Bersabarlah Sehari Lagi 
 Ku pandang wajah Zaki. Ia sebaik-baiknya saudara. Bersayap putih. Mengingatkanku pada kebaikan. Mengingatkanku pada wajah ilahi. Tapi dahulu –sejak bendera penghubung antara aku dan dia tersobek – atau kurasa hingga saat ini ia masih sebaik-baiknya saudara.
 Sudah ku bilang, “aku tak punya alasan” ketika Zaki mendarat padaku dengan sayap patahnya, perihal mengapa aku menghilang. Katanya, aku tak sama lagi. Ku bilang, ia mengigau.
“Apa kau punya masalah, Zul?”
Aku diam. Melewati Zaki begitu saja. Tapi derap langkahnya semakin lebar. Air matanya mengalir. Memohon padaku untuk kembali.
“Kembali kemana?” aku berkernyit. Zaki telah di depan mata.
“Ayo, pulang..” Zaki menjulurkan tangannya, kemudian menawarkan bahunya. “Demi Allah, kita harus terus bersama di jamaah ini.”
“Tidak..” Aku melengos. Aku mulai berjalan lagi. Di depanku nyanyian-nyanyian merdu terdengar syahdu. Perak dan emas punya cerita di sana. Lambaian-lambaian makhluk indah begitu menawan.
“Zul..! wallahi.. di jalan ini kita bisa selamat!”
Aku terhenti sebentar. Sejenak menoleh ke jalan dimana Saki berasal. Menoleh lagi ke arah Zaki. Sayapnya patah, wajahnya pias dengan luka lebam di raganya. Ada banyak duri di sana..
Ku bilang, “Zaki, apa yang menahanmu di sana? Ikut saja aku.”
 “Kenapa aku harus pergi dari sana kalau Allah saja ada di sana?” Zaki bergetar.

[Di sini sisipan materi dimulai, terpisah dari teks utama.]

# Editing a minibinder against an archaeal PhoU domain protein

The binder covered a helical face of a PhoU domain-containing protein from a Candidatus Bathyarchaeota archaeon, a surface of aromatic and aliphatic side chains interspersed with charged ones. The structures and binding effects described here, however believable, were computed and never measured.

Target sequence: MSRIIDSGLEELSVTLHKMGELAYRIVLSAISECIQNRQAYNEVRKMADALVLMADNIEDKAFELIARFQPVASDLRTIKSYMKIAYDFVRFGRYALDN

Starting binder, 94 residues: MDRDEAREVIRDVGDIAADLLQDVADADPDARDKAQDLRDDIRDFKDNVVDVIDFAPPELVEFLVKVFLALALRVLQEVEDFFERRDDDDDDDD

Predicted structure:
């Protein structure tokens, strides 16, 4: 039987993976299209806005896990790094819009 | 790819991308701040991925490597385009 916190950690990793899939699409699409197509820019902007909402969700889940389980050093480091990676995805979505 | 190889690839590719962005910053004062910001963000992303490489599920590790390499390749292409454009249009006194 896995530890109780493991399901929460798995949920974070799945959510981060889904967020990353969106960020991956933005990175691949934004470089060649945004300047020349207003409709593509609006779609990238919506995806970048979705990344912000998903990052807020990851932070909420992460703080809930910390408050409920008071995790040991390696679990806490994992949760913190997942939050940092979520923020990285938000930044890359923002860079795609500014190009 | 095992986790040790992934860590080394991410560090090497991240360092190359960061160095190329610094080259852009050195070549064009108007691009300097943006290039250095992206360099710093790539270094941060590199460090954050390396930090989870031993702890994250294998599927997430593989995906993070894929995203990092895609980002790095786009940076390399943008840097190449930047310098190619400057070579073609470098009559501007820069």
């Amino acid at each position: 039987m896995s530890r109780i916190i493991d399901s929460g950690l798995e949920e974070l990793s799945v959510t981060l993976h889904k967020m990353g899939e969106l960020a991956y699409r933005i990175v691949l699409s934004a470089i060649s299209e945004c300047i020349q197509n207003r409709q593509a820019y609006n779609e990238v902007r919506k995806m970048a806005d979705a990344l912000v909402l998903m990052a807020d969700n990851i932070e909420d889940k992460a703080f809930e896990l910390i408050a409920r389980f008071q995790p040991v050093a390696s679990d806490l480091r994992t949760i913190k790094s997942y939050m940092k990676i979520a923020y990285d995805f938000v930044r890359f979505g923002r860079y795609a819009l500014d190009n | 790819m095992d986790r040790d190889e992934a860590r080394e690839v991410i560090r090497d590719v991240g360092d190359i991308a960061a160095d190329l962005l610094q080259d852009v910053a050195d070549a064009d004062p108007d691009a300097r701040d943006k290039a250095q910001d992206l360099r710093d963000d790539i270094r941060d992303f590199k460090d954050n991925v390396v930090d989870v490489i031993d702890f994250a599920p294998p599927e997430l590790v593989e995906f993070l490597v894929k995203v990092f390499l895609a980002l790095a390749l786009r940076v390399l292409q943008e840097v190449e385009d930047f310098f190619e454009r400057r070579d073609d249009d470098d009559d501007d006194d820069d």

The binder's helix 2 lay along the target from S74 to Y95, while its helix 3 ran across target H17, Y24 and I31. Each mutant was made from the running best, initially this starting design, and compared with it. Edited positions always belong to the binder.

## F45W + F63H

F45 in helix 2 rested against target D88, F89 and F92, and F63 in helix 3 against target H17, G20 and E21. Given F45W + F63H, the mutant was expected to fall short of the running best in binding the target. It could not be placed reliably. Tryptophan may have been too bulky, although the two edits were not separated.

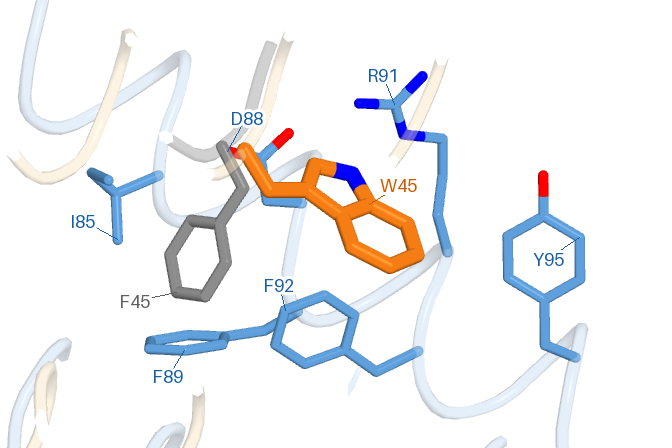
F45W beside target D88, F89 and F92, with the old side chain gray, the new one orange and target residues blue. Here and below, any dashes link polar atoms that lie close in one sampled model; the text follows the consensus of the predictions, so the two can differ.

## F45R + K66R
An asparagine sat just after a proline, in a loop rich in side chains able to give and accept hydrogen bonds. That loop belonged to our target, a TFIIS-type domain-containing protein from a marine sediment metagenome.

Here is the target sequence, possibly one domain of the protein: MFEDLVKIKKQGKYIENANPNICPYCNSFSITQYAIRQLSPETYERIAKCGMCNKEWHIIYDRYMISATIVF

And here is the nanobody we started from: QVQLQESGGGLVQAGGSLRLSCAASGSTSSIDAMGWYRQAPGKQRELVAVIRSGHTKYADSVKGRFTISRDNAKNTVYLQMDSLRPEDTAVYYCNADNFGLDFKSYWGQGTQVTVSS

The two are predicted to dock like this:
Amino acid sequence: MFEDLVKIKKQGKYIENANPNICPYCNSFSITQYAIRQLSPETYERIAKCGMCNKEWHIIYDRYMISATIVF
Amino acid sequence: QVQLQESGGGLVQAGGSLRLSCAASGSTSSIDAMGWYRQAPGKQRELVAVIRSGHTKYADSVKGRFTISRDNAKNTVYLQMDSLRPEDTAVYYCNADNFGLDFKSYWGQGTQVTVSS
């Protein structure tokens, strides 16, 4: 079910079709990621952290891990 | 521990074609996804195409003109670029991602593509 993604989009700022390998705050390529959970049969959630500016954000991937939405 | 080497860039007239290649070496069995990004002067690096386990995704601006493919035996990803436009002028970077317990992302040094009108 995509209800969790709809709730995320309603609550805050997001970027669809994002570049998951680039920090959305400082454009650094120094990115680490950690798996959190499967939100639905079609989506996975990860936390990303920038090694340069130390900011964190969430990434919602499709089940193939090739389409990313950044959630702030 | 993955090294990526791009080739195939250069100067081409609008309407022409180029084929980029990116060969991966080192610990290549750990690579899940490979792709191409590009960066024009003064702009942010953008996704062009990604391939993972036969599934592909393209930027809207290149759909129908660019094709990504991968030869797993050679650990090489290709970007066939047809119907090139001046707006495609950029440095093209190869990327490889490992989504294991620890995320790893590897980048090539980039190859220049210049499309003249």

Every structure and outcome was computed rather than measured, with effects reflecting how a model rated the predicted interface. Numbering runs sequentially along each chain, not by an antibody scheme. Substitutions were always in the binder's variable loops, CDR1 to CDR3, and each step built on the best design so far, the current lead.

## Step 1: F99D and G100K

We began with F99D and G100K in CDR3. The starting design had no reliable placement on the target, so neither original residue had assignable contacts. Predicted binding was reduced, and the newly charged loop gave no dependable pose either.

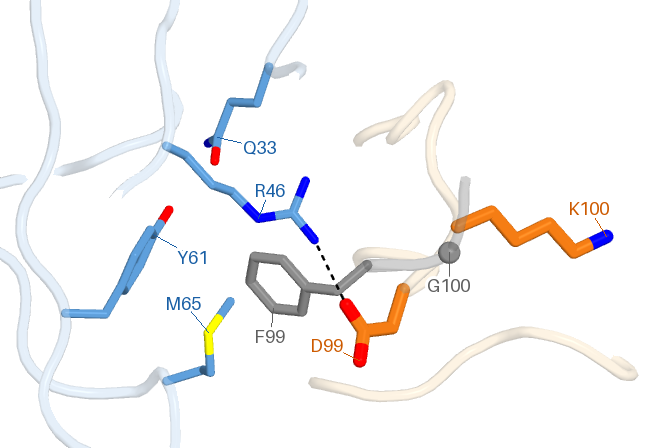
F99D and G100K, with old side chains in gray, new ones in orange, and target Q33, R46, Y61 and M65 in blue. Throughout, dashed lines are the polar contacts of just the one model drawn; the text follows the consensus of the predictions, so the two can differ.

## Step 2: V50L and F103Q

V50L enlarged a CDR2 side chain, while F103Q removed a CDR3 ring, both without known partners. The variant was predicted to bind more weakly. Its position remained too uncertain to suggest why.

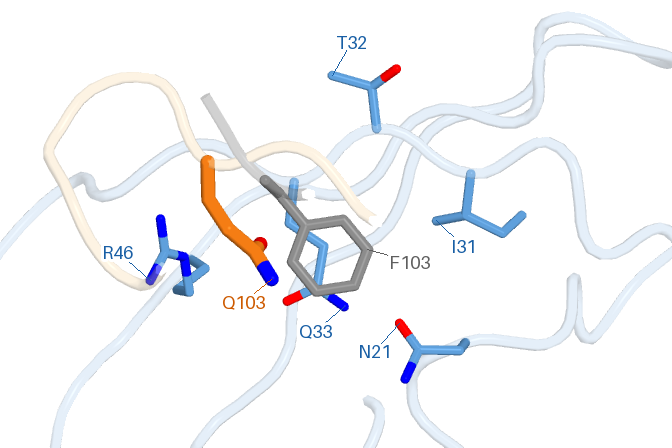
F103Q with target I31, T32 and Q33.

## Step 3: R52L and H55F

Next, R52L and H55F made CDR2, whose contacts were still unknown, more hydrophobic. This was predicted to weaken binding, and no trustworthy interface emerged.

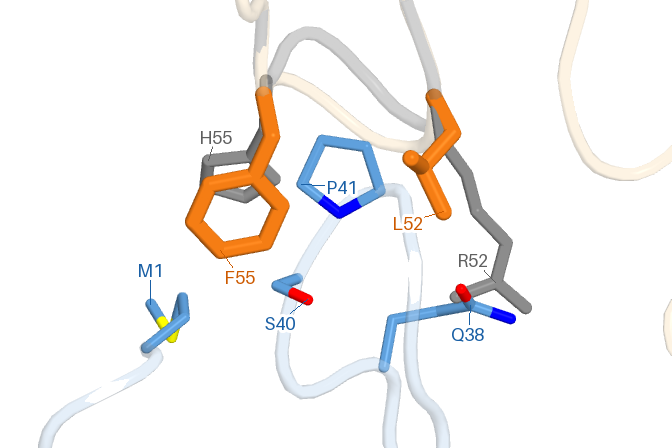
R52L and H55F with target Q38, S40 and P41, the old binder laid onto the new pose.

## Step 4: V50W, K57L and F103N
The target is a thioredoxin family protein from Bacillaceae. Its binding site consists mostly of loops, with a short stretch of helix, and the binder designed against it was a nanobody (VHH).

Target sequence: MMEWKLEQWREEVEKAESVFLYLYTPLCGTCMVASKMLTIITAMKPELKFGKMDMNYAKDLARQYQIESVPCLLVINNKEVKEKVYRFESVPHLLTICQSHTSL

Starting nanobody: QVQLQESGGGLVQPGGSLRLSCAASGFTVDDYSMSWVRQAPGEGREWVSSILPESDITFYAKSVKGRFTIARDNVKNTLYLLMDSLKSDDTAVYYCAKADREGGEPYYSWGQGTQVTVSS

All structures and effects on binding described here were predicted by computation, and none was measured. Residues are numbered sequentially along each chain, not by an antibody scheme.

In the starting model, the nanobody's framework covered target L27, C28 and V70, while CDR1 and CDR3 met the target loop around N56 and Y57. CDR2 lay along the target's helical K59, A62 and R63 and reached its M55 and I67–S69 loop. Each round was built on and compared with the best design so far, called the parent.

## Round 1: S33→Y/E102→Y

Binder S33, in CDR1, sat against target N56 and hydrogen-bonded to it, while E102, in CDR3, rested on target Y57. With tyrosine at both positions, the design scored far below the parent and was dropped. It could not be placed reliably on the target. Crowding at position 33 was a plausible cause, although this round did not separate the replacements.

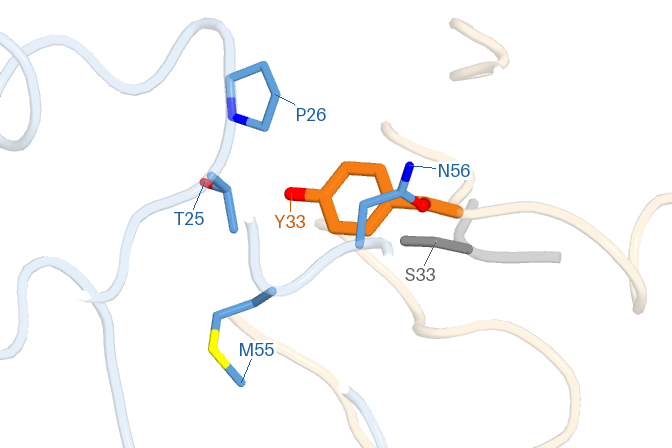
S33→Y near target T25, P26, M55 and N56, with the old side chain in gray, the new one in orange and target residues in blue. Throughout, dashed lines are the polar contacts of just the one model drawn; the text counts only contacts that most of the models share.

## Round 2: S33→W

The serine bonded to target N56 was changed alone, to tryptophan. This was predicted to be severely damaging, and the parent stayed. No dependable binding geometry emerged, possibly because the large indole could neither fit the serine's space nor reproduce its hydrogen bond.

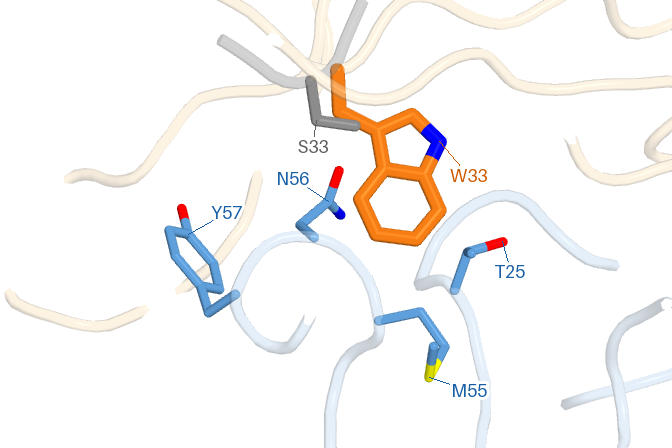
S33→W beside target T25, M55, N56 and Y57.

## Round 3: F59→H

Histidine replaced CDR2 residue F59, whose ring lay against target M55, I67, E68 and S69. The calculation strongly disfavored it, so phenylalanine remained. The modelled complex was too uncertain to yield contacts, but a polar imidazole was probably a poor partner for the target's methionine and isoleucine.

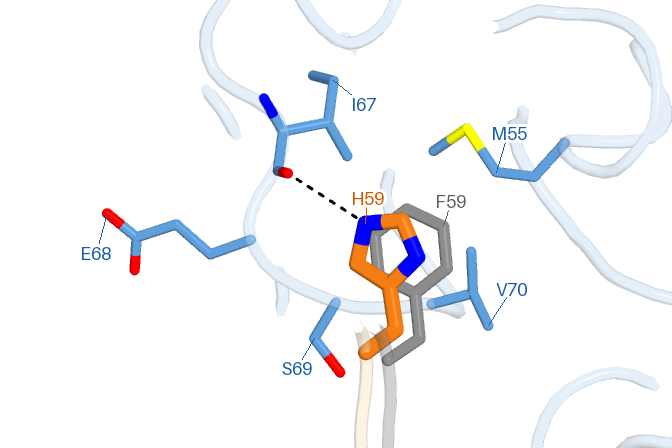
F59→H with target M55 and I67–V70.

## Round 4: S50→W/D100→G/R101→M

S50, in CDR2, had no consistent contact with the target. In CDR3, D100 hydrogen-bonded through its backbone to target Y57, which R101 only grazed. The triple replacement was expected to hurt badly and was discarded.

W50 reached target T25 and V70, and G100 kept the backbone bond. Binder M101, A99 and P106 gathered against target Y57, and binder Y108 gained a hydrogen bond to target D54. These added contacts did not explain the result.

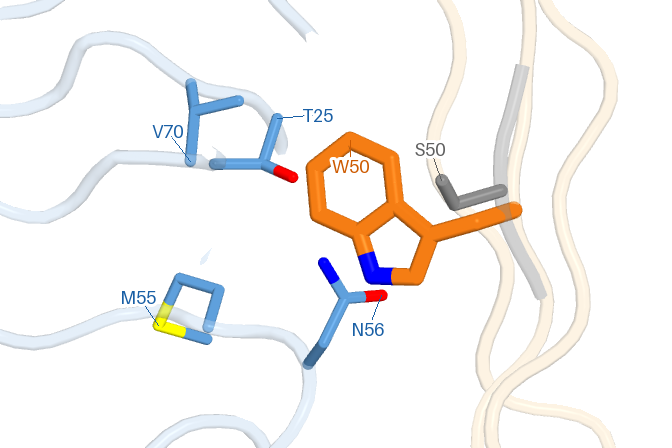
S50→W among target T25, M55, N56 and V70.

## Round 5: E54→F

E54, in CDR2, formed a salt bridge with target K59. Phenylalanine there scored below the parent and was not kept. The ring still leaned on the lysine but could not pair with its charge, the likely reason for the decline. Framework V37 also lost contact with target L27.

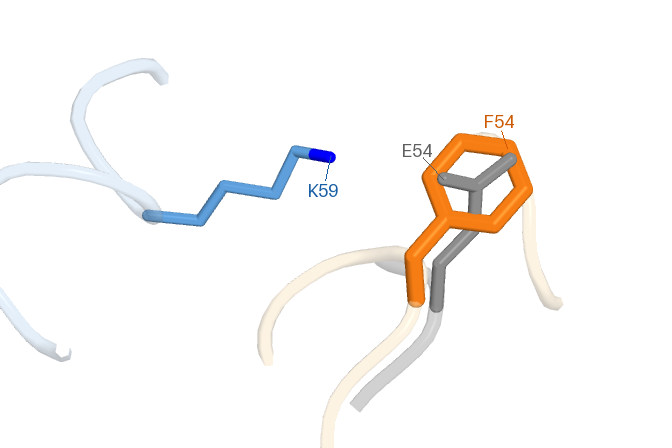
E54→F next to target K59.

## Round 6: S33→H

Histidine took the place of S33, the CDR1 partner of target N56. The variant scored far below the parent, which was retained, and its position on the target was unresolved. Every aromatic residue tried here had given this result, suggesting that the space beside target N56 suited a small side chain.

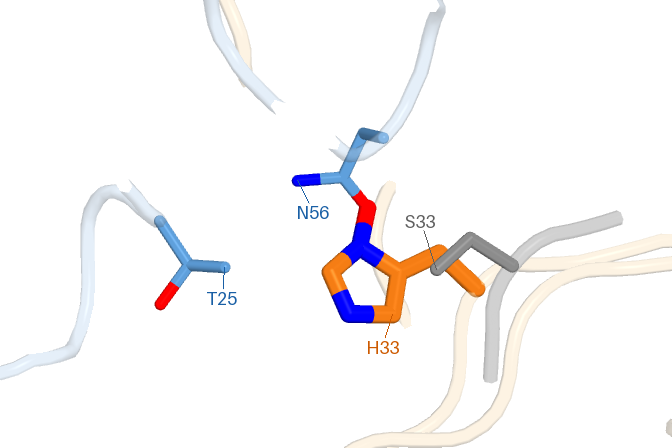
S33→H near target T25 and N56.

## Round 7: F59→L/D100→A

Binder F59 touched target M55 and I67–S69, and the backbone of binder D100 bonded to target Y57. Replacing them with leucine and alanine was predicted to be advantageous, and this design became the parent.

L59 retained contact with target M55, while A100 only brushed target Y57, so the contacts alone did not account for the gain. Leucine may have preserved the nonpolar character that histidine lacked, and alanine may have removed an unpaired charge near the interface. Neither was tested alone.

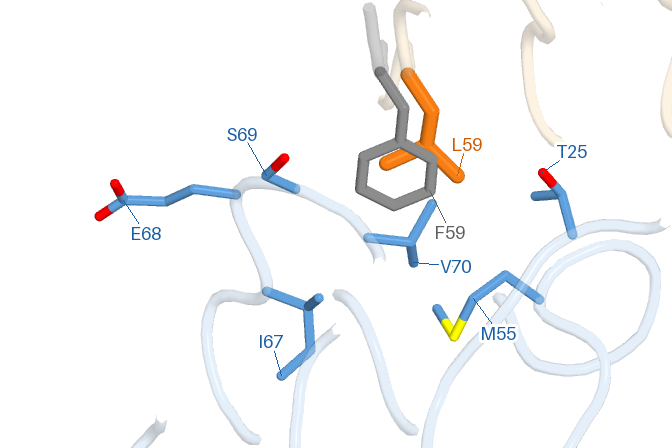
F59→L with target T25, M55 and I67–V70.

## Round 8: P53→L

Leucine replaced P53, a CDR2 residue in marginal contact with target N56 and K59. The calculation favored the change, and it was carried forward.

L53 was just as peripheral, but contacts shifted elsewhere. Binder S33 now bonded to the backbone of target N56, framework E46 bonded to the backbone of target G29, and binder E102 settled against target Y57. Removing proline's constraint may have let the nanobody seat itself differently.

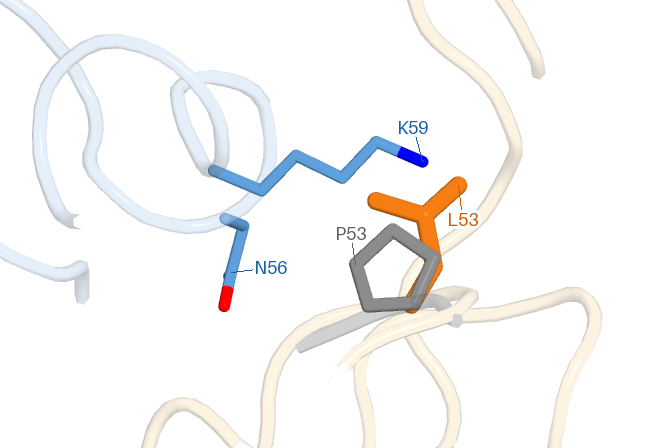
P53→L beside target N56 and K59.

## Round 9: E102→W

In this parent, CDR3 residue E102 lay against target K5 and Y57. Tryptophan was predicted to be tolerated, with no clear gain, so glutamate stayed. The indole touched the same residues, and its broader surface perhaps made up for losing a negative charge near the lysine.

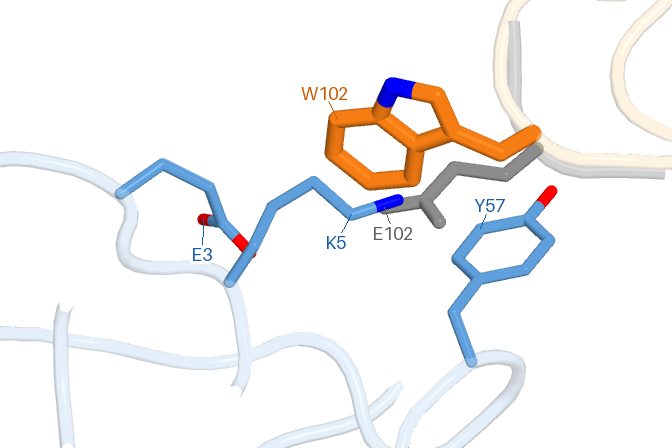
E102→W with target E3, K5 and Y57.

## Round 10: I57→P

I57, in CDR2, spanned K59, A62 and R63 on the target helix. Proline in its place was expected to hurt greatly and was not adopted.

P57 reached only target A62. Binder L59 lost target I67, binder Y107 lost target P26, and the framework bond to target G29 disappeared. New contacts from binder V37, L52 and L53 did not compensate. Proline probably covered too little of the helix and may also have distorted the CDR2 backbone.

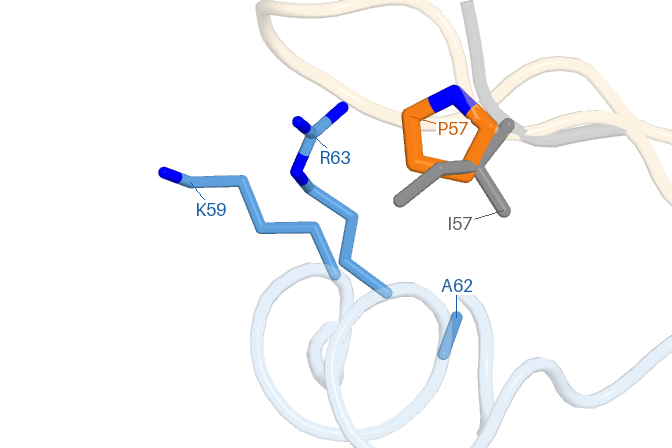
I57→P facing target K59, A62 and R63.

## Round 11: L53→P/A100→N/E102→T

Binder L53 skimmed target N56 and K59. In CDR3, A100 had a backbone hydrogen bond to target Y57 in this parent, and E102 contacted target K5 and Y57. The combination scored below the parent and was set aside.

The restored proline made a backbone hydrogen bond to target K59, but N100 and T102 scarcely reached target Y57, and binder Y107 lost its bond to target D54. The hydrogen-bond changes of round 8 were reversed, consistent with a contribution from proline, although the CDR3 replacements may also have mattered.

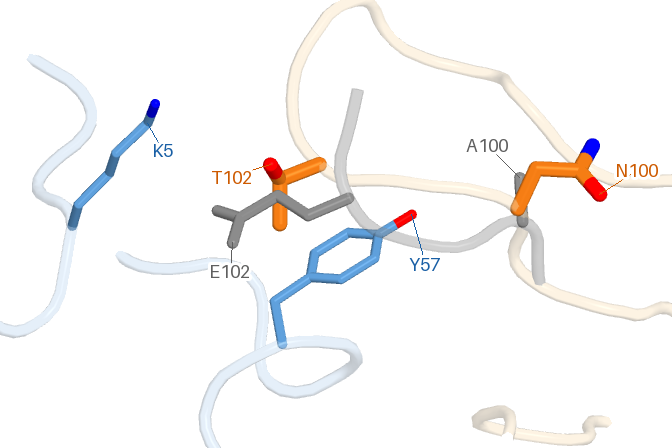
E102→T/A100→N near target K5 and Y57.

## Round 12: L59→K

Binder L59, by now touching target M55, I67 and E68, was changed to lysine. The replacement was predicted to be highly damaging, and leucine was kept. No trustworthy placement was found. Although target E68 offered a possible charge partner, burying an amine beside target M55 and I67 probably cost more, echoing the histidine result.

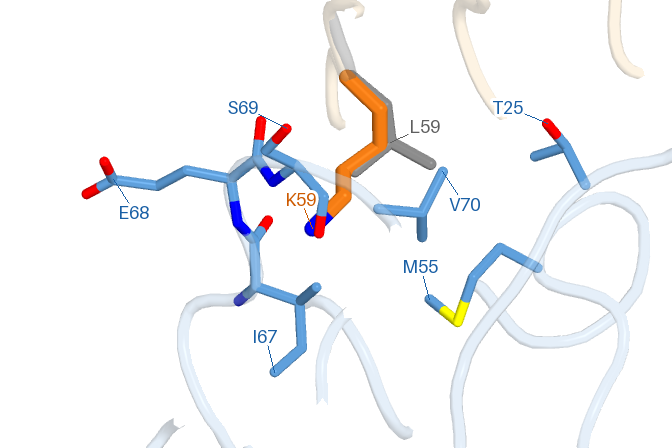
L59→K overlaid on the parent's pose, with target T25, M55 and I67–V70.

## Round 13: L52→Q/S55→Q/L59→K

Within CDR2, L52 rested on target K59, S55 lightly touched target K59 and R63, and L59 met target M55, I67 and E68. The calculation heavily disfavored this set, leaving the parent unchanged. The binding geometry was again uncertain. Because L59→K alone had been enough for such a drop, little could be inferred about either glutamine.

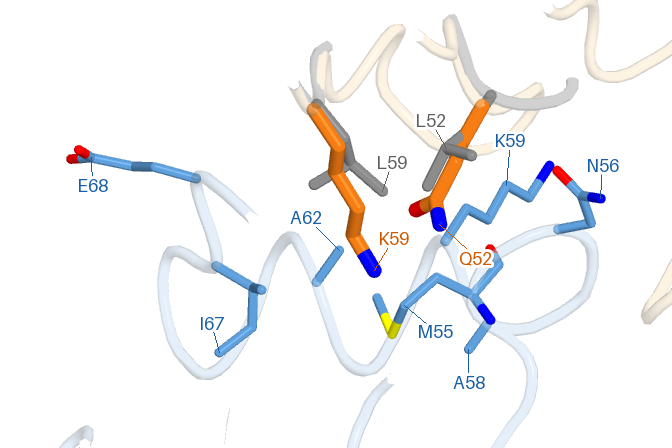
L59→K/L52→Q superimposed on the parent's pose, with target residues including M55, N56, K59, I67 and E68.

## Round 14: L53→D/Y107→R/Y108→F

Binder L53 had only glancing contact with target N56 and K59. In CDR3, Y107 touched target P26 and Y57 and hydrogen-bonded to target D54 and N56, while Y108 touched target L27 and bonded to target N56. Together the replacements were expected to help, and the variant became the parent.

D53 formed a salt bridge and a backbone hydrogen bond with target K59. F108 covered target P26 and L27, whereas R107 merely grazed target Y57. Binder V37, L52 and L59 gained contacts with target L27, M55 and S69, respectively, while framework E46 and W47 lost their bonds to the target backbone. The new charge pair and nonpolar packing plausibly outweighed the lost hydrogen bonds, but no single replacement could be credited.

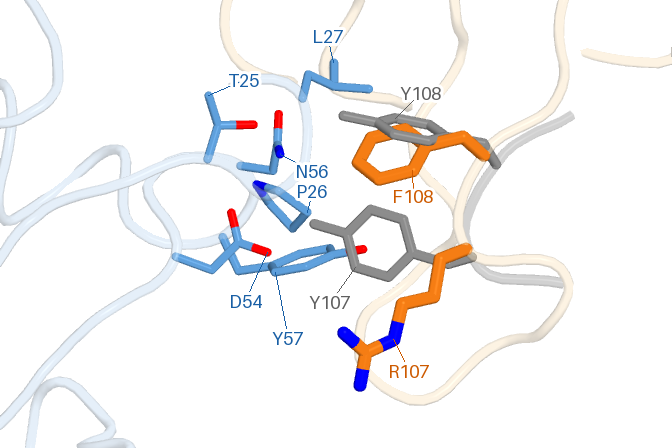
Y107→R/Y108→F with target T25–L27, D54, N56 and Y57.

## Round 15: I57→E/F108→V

“Kau terluka parah!” Aku tak sabar. “Lihat sayapmu! Hancur!”
Zaki terhenyak. Serta merta ia berteriak, “Zul..! di dunia ini yang punya sayap hancur banyak. Tapi mereka tak beriman. Mereka bersabar tapi kesabaran mereka percuma karena mereka tak beriman! Zul...! aku beruntung! Sayapku patah tapi aku beriman! aku beruntung! Orang-orang di hancurkan sayapnya karena mencuri, sayapku hancur karena berdakwah! Mereka di hina karena kedurjanaan mereka. Aku dihina karena ada bendera Allah di tanganku!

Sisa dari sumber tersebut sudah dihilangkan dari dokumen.